A new optimized algorithm for automating endmember pixel selection in the SEBAL and METRIC models

Abstract

In typical surface energy balance (SEB) models such as surface energy balance for land (SEBAL) and mapping evapotranspiration (ET) at high resolution with internalized calibration (METRIC), calibration of sensible heat flux (H) requires identification of endmember (i.e. hot and cold) pixels. Such pixel selection is typically done manually, which makes it labor intensive to apply SEBAL or METRIC over large spatial areas or long time series. In this paper, we introduce a new automated approach that uses an exhaustive search algorithm (ESA) to identify endmember pixels for use in these models. The fully automated models were applied on 134 near cloud-free Landsat images with each image covering one of four flux measurement sites covering a distinct land cover type in humid Florida or relatively drier Oklahoma. Observed land surface temperatures (T-s) at automatically identified hot and cold pixels were within 0.25% of manually identified pixels (both coefficient of determination, R-2, and Nash-Sutcliffe efficiency, NSE, >= 0.98, and root mean squared error, RMSE, <= 1.31 K). The new fully automated model performed better and demonstrated better consistency than an existing semi-automated method that used a statistical approach to subset coldest and hottest pixels within an image.
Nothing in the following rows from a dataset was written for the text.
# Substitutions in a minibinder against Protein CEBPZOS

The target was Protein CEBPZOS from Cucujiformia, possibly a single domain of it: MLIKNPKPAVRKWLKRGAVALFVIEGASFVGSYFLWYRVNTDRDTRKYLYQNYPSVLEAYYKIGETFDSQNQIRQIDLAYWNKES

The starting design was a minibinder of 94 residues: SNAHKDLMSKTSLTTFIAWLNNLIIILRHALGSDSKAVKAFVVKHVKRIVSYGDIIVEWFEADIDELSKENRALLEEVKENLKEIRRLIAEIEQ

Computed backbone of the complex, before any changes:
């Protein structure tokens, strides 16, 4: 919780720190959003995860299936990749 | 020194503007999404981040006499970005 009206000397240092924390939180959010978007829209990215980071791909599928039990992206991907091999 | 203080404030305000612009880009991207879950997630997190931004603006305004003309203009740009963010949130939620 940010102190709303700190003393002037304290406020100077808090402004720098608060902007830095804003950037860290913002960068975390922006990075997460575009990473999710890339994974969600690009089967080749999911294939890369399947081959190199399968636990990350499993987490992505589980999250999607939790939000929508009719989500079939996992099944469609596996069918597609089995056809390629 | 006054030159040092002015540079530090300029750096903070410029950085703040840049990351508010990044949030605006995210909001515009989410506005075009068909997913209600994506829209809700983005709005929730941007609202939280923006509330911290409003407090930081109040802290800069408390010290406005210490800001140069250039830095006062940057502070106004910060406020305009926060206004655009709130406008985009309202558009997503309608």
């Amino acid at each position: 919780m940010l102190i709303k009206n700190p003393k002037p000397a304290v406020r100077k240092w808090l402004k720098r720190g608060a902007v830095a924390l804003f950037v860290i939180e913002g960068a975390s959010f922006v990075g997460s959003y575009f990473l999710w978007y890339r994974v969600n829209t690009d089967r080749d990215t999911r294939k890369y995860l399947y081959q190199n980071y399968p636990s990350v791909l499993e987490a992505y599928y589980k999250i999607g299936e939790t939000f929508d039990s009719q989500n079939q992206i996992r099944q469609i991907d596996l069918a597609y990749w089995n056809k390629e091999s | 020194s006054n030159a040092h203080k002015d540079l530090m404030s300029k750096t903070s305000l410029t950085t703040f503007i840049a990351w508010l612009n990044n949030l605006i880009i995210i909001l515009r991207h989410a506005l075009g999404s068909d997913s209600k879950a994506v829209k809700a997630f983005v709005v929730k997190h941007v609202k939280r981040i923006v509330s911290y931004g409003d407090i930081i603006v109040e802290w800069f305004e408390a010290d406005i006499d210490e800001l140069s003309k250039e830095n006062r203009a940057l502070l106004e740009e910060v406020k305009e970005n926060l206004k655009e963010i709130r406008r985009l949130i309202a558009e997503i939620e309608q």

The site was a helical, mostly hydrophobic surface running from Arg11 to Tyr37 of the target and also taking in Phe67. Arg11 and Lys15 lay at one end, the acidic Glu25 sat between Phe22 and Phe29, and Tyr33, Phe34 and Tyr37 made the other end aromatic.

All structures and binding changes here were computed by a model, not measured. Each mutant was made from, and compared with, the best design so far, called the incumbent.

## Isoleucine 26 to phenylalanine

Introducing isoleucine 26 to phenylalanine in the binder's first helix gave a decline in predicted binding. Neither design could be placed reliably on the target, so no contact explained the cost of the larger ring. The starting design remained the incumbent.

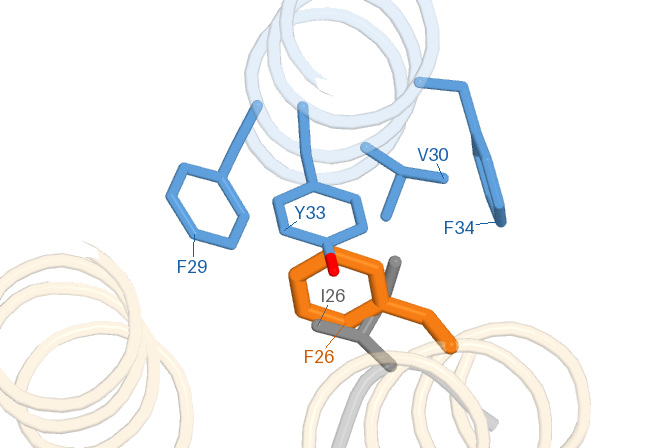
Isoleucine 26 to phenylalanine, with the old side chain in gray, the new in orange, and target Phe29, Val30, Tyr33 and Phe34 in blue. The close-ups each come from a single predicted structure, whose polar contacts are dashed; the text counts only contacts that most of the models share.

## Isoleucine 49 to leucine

Daily ET estimates derived from the automated SEBAL and METRIC models were in good agreement with their manual counterparts (e.g., NSE >= 0.94 and RMSE <= 0.35 mm day(-1)). Automated and manual pixel selection resulted in similar estimates of observed ET across all sites. The proposed automated pixel selection approach greatly reduces time demands (e.g. approximately one image per hour vs. hundreds of image per hour) for applying SEBAL and METRIC and allows for their more widespread and frequent use. This automation can also reduce potential bias introduced by an inexperienced operator and extends the domain of the models to new users.